Authenticiteit, zoals Rousseau het stelde, blijft bij haar een belangwekkend
punt, maar Rudiger Safranski toonde aan dat Goethe een andere vorm van
authenticiteit presenteerde die meer rekening hield met de andere. Goethe, de
man die zich graag in allerlei gewaden hulde, zich nu graag vermomde om zijn
omgeving te plezieren en op het verkeerde been te zetten, schreef met zijn
autobiografie "Wahrheit und Dichtung" een vorm van bekentenissen die
vooral anderen wilde ontzien, zijn moeder bijvoorbeeld die hij, na zijn vertrek
uit Frankfurt niet zo vaak meer heeft gezien.
De
waarheden die wetenschappers halen uit langdurige onderzoeken en die te maken
hebben met vele facetten van de natuur der dingen, maar ook met het leven van
mensen in een brede omgeving van bekenden, vrienden en magen, zijn niet van
dezelfde aard. Als Jan Blommaert over de democratie en het falen ervan
schrijft, komt hij uit bij vergelijkbare inzichten, zoals het feit dat men na
kritische analyse een inzicht kan afwijzen, maar ook kan onderschrijven (Jan
Blommaert, De Crisis van de Democratie Epo 2007). Maar hoe, vraag ik mij af,
zou dat moeten verlopen: de waarheid van een economisch theorema uitrollen in
de praktijk, zonder grote schade aan te richten.

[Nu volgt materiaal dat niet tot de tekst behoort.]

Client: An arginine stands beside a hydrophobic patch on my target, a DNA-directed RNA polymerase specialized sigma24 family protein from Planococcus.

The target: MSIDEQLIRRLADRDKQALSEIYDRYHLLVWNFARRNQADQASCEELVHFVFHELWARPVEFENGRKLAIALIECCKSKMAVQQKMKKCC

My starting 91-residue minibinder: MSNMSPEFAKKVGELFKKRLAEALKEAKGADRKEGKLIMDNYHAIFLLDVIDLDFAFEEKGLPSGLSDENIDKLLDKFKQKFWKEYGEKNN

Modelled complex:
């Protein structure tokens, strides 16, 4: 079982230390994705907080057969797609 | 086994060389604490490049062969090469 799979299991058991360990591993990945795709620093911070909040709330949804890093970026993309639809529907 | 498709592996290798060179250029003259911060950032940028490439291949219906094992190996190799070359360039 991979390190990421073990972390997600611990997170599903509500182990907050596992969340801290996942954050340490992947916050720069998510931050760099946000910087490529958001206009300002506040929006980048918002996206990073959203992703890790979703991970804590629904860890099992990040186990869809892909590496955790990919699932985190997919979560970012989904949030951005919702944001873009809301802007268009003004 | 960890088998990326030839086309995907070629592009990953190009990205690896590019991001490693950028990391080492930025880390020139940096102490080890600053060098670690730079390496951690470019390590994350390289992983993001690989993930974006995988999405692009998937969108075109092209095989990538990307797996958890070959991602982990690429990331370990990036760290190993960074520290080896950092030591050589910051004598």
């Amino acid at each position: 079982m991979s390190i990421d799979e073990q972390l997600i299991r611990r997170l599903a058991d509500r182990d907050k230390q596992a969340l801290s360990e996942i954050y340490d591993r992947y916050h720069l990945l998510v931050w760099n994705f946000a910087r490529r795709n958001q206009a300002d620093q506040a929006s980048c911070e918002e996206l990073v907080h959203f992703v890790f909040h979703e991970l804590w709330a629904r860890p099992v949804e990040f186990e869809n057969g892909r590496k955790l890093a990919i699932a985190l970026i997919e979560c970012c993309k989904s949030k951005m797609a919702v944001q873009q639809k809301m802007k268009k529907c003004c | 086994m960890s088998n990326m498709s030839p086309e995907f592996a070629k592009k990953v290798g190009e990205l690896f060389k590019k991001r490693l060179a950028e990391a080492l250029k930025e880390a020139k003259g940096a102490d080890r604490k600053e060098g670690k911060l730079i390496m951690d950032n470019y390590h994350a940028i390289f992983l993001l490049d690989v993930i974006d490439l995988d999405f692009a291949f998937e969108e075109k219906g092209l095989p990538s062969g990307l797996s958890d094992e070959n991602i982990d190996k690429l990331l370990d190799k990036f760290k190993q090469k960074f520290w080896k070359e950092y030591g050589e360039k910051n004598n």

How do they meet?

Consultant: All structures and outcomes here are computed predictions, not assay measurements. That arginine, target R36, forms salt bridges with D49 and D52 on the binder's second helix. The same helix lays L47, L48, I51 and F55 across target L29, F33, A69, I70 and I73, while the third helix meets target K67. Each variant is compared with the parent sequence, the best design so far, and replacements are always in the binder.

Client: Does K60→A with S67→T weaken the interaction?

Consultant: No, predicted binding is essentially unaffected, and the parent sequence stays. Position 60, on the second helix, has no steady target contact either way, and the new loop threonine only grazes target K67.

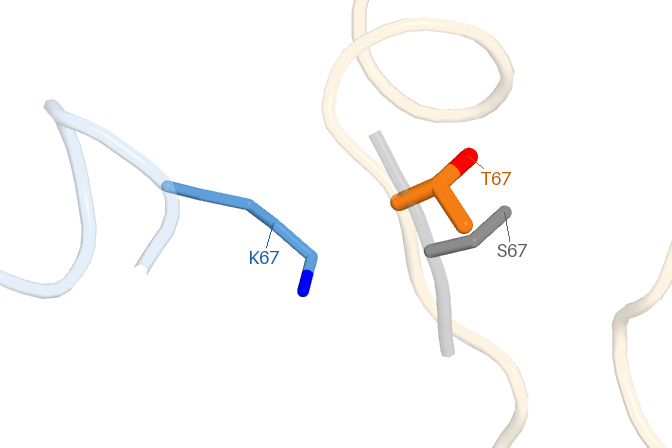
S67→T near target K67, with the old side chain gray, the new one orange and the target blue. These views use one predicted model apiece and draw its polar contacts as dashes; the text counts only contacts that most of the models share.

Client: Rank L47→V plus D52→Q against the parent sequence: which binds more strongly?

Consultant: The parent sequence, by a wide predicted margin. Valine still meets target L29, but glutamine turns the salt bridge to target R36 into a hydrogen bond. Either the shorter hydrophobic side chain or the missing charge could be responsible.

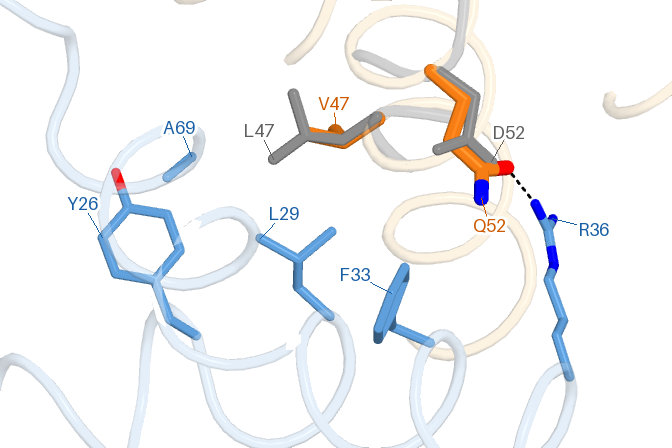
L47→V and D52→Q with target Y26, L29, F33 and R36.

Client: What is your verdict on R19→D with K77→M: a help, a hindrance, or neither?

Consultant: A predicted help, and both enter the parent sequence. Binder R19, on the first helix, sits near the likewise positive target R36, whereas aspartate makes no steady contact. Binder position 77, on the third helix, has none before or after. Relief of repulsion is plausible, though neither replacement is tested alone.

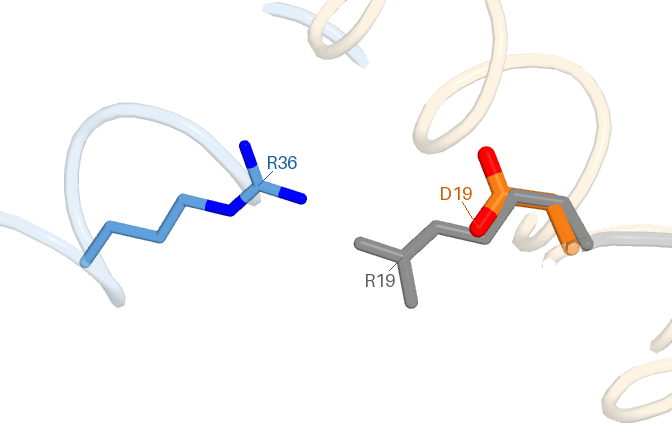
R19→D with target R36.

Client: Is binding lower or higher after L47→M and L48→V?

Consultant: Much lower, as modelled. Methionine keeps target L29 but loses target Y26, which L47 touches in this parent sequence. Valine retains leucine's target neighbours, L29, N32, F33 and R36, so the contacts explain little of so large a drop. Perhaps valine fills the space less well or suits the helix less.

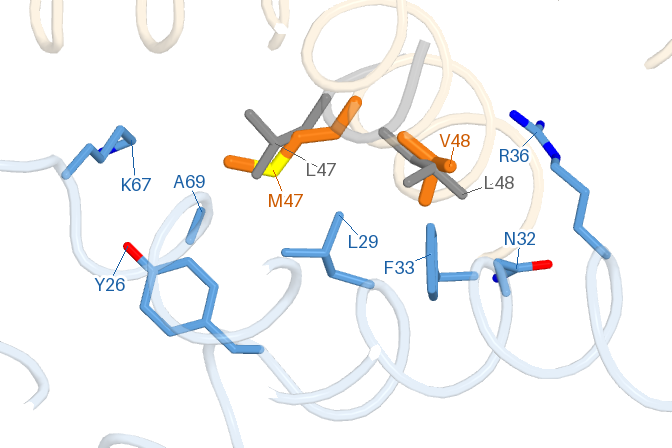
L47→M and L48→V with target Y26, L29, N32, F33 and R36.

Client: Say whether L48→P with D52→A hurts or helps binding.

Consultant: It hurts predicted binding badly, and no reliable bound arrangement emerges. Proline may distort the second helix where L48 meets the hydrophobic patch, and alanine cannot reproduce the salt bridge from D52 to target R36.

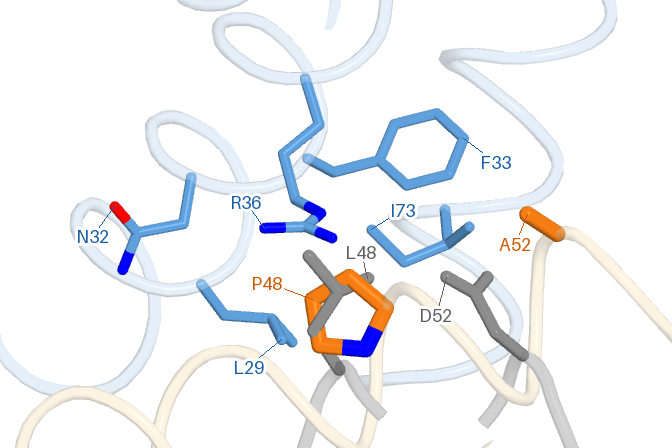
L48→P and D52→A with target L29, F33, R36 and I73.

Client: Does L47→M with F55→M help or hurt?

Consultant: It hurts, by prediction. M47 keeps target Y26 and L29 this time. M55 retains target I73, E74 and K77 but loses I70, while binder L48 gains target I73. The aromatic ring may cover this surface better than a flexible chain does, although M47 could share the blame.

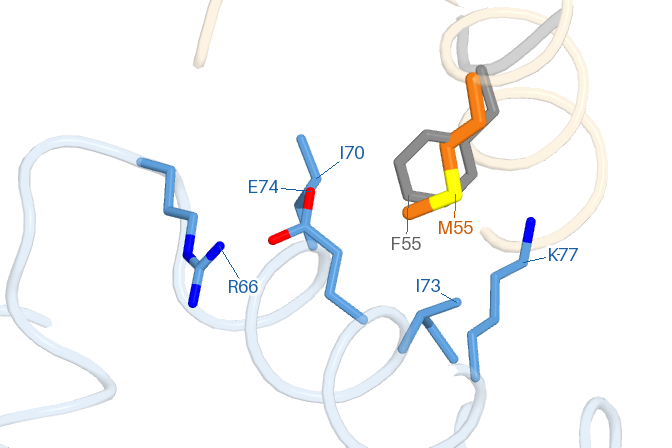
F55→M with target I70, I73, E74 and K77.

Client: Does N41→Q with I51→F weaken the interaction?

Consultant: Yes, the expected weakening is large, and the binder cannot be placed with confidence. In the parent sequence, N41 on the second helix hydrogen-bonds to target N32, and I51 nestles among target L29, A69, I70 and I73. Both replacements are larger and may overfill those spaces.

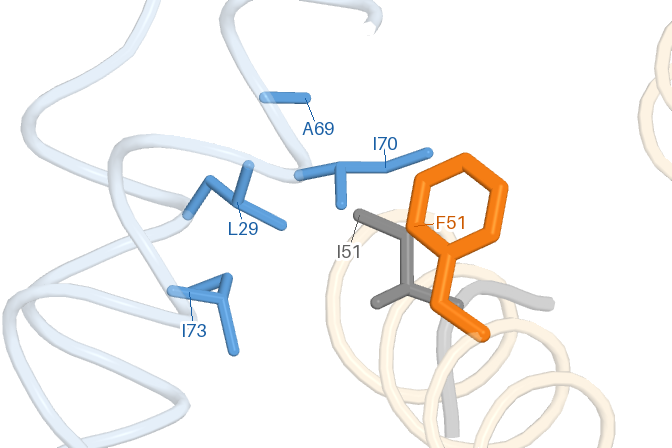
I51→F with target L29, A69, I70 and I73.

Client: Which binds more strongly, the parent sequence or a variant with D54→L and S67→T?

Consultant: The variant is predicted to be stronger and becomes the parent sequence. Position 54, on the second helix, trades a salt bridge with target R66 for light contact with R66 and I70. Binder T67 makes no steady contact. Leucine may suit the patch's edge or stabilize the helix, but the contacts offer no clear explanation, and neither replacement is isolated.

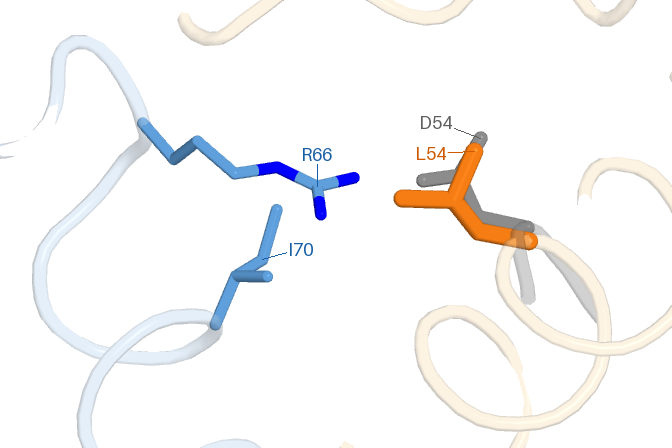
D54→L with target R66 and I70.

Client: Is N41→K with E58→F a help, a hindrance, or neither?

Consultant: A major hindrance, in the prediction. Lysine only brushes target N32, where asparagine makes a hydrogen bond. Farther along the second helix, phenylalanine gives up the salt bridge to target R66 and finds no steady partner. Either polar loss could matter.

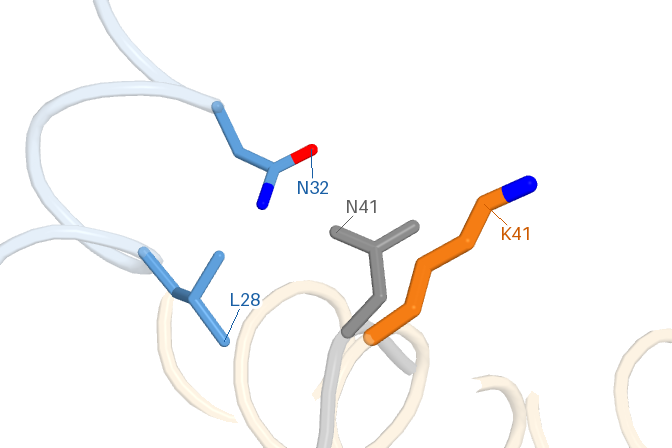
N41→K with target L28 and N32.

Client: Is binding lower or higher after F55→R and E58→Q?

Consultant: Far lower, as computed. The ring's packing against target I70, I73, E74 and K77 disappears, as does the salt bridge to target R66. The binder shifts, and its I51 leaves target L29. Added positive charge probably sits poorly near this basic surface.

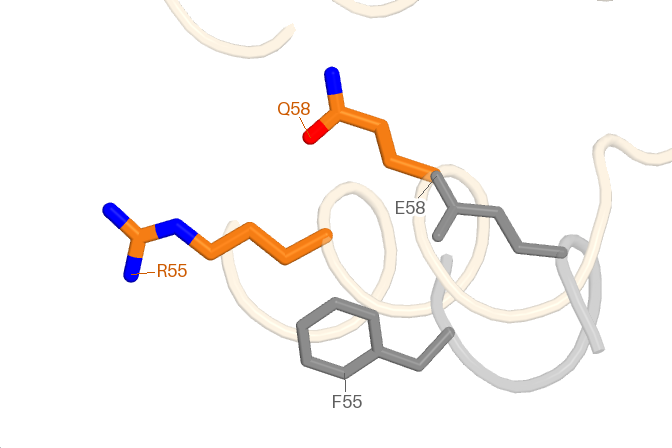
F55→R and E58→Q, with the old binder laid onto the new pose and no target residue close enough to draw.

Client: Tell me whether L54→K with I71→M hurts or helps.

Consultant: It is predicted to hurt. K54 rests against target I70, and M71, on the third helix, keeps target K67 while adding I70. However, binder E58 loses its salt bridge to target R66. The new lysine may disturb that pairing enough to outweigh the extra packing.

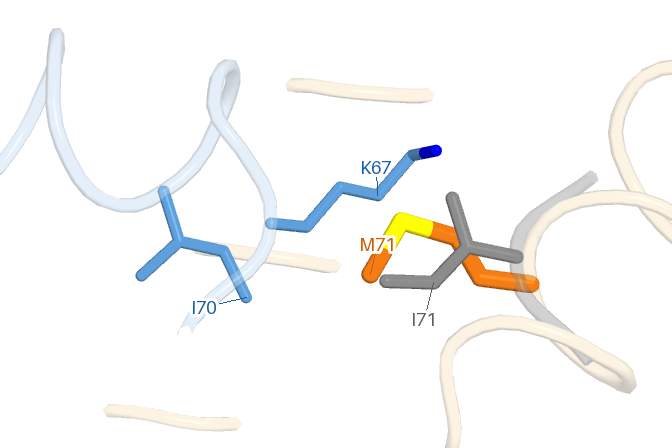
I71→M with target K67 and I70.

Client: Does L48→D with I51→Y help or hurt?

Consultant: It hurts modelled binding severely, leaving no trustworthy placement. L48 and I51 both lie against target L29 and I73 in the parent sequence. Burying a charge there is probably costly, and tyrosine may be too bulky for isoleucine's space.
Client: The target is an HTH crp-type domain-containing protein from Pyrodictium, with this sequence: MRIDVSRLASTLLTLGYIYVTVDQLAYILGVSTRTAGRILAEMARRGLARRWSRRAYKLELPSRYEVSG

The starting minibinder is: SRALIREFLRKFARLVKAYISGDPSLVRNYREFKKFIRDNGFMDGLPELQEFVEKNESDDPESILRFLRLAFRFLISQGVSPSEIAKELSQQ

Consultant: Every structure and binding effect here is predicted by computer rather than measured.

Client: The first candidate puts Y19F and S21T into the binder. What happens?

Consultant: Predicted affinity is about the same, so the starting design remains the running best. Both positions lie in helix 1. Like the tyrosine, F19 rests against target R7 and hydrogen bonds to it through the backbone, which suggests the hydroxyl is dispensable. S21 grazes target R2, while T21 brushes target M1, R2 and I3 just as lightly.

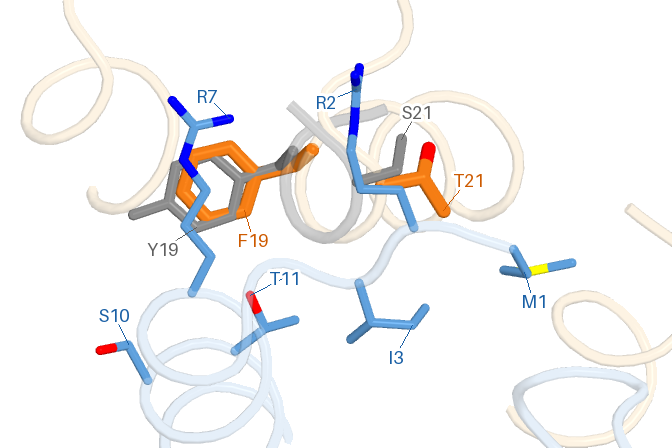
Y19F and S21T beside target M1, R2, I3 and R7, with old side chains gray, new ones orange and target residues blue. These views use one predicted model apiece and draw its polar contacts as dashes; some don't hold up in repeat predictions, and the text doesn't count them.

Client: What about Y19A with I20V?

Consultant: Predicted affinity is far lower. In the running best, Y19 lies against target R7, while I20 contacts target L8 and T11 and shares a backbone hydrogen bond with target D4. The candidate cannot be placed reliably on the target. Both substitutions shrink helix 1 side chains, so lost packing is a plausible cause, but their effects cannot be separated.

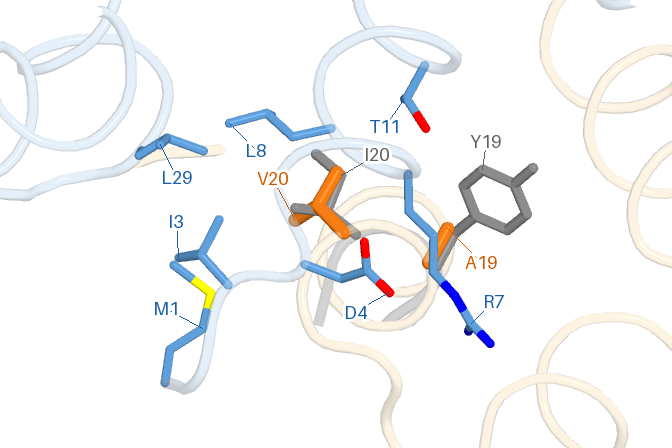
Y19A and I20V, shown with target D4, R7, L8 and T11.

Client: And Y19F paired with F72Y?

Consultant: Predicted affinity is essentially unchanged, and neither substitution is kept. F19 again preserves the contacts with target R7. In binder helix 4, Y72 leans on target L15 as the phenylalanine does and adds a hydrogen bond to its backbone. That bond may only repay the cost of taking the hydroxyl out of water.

De burgers in Venezuela laten zien dat
bepaalde ideologische aannames in de praktijk tot armoede, verarming en het
verlies aan kansen leiden moet. Toch blijkt men hier graag aannemelijk te maken
dat Podemos in Spanje wel eens een lichtend voorbeeld zou kunnen worden. Het
punt is dat zij inzichten voor waarheden houden, zonder dat er ruimte is andere
mogelijkheden te overzien.
Het
blijft opvallend, dezer dagen te moeten vaststellen dat men zo geobsedeerd is
met de rijkdom van enkelen. Soms zorgen we daar zelf toe bij, door massaal
voetbal in de Premier League te willen zien of tenniskampioenen luide te
blijven toejuichen. Die mensen die voetballen, tennissen mogen best een aardige
stuiver verdienen, zoals de eigenaren AB IMBEV best genieten van onze
bereidheid hun bieren te drinken - eerlang zal men haast alleen nog hun bieren
drinken heet het - maar er bestaat regelgeving die te sterke marktpartijen
verplicht delen van de onderneming af te stoten bij een fusie. Mikt men
voortdurend op de 1% dan mag niemand die
99 % anderen over een kam scheren. Het falen van de geschiedschrijving over de
Aufklärung, de Verlichting bestaat hierin dat men de veranderingen in de
samenleving, in bijna alle landen van Europa en de ontwikkeling van een stevig
verankerde middenklasse negeert. Denis Diderot behoorde tot die klasse van
goede ambachtslui, Messenmaker, Voltaire kwam voort uit een familie van
juristen, verbonden aan het Parlement van Parijs, die zich ontwikkeld had tot
een nieuwe adel en Rousseau, die weigerde dat soort spelletjes mee te doen, die
bleef zichzelf. Maar ook Herder, Adam Smith en anderen kan men
sociaal-economisch duiden, professioneel in een hokje steken. Maar het zegt nog
niet zo heel veel over hun denken, behalve dan dat ze zich zeker genoeg voelen
om de trossen los te gooien.
Het
economisme zal ons inzicht eerder verdoezelen, omdat het geen rekening houden
kan noch wil met wat mensen nog van waarde achten. Tinneke Beeckman schetst
daarom met goede argumenten een minder gepolariseerd beeld van de periode die
we kennen als de Verlichting en van het denken van de Verlichting zelf. Ook betoogt
zij dat men Nietzsche niet moet zien als alleen de voorloper van het grote
wantrouwen dat het postmodernisme ons bracht. Nietzsche heeft, zoals Sloterdijk
in zijn essay "Du musst dein Leben änderen" exhaustief onderzocht er
inderdaad precies op aangedrongen dat we waarachtigheid zouden oefenen en
begrijpen dat we als mensen, ook al zitten we gevangen in de eeuwige wederkeer,
best in staat geacht mogen worden tot meer in staat te zijn dan onmachtig
volgen van wat anderen doen. Voorbij wantrouwen, angst, haat, is er ruimte voor
bewondering, voor kritiek volgens een geschikte methode en kunnen we over onze
angst heen geraken.
De
voorstelling als zouden we allen slachtoffers wezen van de anderen, tot slot
helpt daarbij niet. Overmoed dient nergens toe, maar het futloze debiteren dat
mensen geen slachtoffer mogen zijn, verkleint mensen. Het economisme draagt
ertoe bij en dient daarom op de korrel genomen.